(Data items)
——————
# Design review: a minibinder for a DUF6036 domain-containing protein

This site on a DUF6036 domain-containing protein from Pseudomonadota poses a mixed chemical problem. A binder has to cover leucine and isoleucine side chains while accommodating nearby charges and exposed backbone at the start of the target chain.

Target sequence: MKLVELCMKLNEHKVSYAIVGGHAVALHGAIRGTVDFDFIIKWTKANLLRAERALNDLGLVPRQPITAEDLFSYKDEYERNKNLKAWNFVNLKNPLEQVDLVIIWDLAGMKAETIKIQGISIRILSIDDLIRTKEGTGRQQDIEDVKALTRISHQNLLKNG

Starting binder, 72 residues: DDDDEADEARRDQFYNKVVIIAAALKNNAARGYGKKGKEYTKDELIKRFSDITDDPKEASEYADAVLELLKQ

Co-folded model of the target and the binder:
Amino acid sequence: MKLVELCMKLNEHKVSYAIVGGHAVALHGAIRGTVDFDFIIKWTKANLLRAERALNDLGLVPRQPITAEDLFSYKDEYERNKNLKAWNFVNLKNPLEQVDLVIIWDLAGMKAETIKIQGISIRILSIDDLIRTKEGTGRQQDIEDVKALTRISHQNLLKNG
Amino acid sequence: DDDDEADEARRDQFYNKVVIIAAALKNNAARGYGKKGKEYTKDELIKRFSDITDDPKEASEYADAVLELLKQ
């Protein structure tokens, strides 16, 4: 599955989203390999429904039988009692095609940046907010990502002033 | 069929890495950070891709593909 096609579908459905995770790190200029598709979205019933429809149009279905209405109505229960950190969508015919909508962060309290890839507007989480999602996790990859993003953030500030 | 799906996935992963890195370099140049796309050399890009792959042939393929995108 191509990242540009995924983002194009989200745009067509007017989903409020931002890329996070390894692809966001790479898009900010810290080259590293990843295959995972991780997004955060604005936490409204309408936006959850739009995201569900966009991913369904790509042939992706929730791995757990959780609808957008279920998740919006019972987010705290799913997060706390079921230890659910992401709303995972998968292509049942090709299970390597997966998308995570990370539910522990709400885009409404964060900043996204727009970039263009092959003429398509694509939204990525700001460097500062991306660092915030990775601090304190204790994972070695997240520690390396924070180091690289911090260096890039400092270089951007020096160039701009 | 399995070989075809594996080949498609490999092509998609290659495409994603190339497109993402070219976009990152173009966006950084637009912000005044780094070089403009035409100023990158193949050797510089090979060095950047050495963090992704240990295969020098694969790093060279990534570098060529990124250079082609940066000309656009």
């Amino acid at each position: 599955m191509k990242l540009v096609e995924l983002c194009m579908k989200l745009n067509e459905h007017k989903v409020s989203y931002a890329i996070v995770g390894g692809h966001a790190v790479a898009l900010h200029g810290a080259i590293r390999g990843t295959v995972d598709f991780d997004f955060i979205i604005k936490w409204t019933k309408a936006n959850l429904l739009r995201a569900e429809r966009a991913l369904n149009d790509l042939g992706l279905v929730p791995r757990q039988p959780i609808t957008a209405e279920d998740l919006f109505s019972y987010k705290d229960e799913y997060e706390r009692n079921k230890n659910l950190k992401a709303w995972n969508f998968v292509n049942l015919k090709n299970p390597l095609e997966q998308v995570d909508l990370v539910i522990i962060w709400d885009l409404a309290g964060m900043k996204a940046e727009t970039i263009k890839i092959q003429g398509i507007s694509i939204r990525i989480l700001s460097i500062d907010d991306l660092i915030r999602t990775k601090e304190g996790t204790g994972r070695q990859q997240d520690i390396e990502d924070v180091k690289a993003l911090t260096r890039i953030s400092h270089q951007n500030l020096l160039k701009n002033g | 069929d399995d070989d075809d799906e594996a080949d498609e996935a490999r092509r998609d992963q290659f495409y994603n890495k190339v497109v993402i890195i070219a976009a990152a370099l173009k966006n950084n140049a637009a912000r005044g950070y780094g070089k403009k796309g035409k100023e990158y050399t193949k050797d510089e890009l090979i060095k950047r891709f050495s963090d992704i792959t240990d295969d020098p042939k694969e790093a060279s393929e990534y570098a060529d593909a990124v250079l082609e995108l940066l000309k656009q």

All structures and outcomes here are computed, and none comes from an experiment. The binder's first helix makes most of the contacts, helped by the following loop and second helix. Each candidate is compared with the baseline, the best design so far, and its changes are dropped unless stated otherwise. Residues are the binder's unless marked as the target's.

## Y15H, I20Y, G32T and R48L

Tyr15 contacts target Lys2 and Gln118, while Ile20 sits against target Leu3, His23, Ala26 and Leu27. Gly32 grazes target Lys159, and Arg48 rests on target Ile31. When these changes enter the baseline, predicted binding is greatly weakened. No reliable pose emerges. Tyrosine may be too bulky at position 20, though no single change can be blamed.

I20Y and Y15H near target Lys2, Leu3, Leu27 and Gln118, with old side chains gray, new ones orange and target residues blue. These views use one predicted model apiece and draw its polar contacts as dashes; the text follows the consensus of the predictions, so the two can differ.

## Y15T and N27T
——————
Work request:
All the data must be duplicated exactly, with nothing added or removed.

Output:
# Design review: a minibinder for a DUF6036 domain-containing protein

This site on a DUF6036 domain-containing protein from Pseudomonadota poses a mixed chemical problem. A binder has to cover leucine and isoleucine side chains while accommodating nearby charges and exposed backbone at the start of the target chain.

Target sequence: MKLVELCMKLNEHKVSYAIVGGHAVALHGAIRGTVDFDFIIKWTKANLLRAERALNDLGLVPRQPITAEDLFSYKDEYERNKNLKAWNFVNLKNPLEQVDLVIIWDLAGMKAETIKIQGISIRILSIDDLIRTKEGTGRQQDIEDVKALTRISHQNLLKNG

Starting binder, 72 residues: DDDDEADEARRDQFYNKVVIIAAALKNNAARGYGKKGKEYTKDELIKRFSDITDDPKEASEYADAVLELLKQ

Co-folded model of the target and the binder:
Amino acid sequence: MKLVELCMKLNEHKVSYAIVGGHAVALHGAIRGTVDFDFIIKWTKANLLRAERALNDLGLVPRQPITAEDLFSYKDEYERNKNLKAWNFVNLKNPLEQVDLVIIWDLAGMKAETIKIQGISIRILSIDDLIRTKEGTGRQQDIEDVKALTRISHQNLLKNG
Amino acid sequence: DDDDEADEARRDQFYNKVVIIAAALKNNAARGYGKKGKEYTKDELIKRFSDITDDPKEASEYADAVLELLKQ
């Protein structure tokens, strides 16, 4: 599955989203390999429904039988009692095609940046907010990502002033 | 069929890495950070891709593909 096609579908459905995770790190200029598709979205019933429809149009279905209405109505229960950190969508015919909508962060309290890839507007989480999602996790990859993003953030500030 | 799906996935992963890195370099140049796309050399890009792959042939393929995108 191509990242540009995924983002194009989200745009067509007017989903409020931002890329996070390894692809966001790479898009900010810290080259590293990843295959995972991780997004955060604005936490409204309408936006959850739009995201569900966009991913369904790509042939992706929730791995757990959780609808957008279920998740919006019972987010705290799913997060706390079921230890659910992401709303995972998968292509049942090709299970390597997966998308995570990370539910522990709400885009409404964060900043996204727009970039263009092959003429398509694509939204990525700001460097500062991306660092915030990775601090304190204790994972070695997240520690390396924070180091690289911090260096890039400092270089951007020096160039701009 | 399995070989075809594996080949498609490999092509998609290659495409994603190339497109993402070219976009990152173009966006950084637009912000005044780094070089403009035409100023990158193949050797510089090979060095950047050495963090992704240990295969020098694969790093060279990534570098060529990124250079082609940066000309656009």
């Amino acid at each position: 599955m191509k990242l540009v096609e995924l983002c194009m579908k989200l745009n067509e459905h007017k989903v409020s989203y931002a890329i996070v995770g390894g692809h966001a790190v790479a898009l900010h200029g810290a080259i590293r390999g990843t295959v995972d598709f991780d997004f955060i979205i604005k936490w409204t019933k309408a936006n959850l429904l739009r995201a569900e429809r966009a991913l369904n149009d790509l042939g992706l279905v929730p791995r757990q039988p959780i609808t957008a209405e279920d998740l919006f109505s019972y987010k705290d229960e799913y997060e706390r009692n079921k230890n659910l950190k992401a709303w995972n969508f998968v292509n049942l015919k090709n299970p390597l095609e997966q998308v995570d909508l990370v539910i522990i962060w709400d885009l409404a309290g964060m900043k996204a940046e727009t970039i263009k890839i092959q003429g398509i507007s694509i939204r990525i989480l700001s460097i500062d907010d991306l660092i915030r999602t990775k601090e304190g996790t204790g994972r070695q990859q997240d520690i390396e990502d924070v180091k690289a993003l911090t260096r890039i953030s400092h270089q951007n500030l020096l160039k701009n002033g | 069929d399995d070989d075809d799906e594996a080949d498609e996935a490999r092509r998609d992963q290659f495409y994603n890495k190339v497109v993402i890195i070219a976009a990152a370099l173009k966006n950084n140049a637009a912000r005044g950070y780094g070089k403009k796309g035409k100023e990158y050399t193949k050797d510089e890009l090979i060095k950047r891709f050495s963090d992704i792959t240990d295969d020098p042939k694969e790093a060279s393929e990534y570098a060529d593909a990124v250079l082609e995108l940066l000309k656009q």

All structures and outcomes here are computed, and none comes from an experiment. The binder's first helix makes most of the contacts, helped by the following loop and second helix. Each candidate is compared with the baseline, the best design so far, and its changes are dropped unless stated otherwise. Residues are the binder's unless marked as the target's.

## Y15H, I20Y, G32T and R48L

Tyr15 contacts target Lys2 and Gln118, while Ile20 sits against target Leu3, His23, Ala26 and Leu27. Gly32 grazes target Lys159, and Arg48 rests on target Ile31. When these changes enter the baseline, predicted binding is greatly weakened. No reliable pose emerges. Tyrosine may be too bulky at position 20, though no single change can be blamed.

I20Y and Y15H near target Lys2, Leu3, Leu27 and Gln118, with old side chains gray, new ones orange and target residues blue. These views use one predicted model apiece and draw its polar contacts as dashes; the text follows the consensus of the predictions, so the two can differ.

## Y15T and N27T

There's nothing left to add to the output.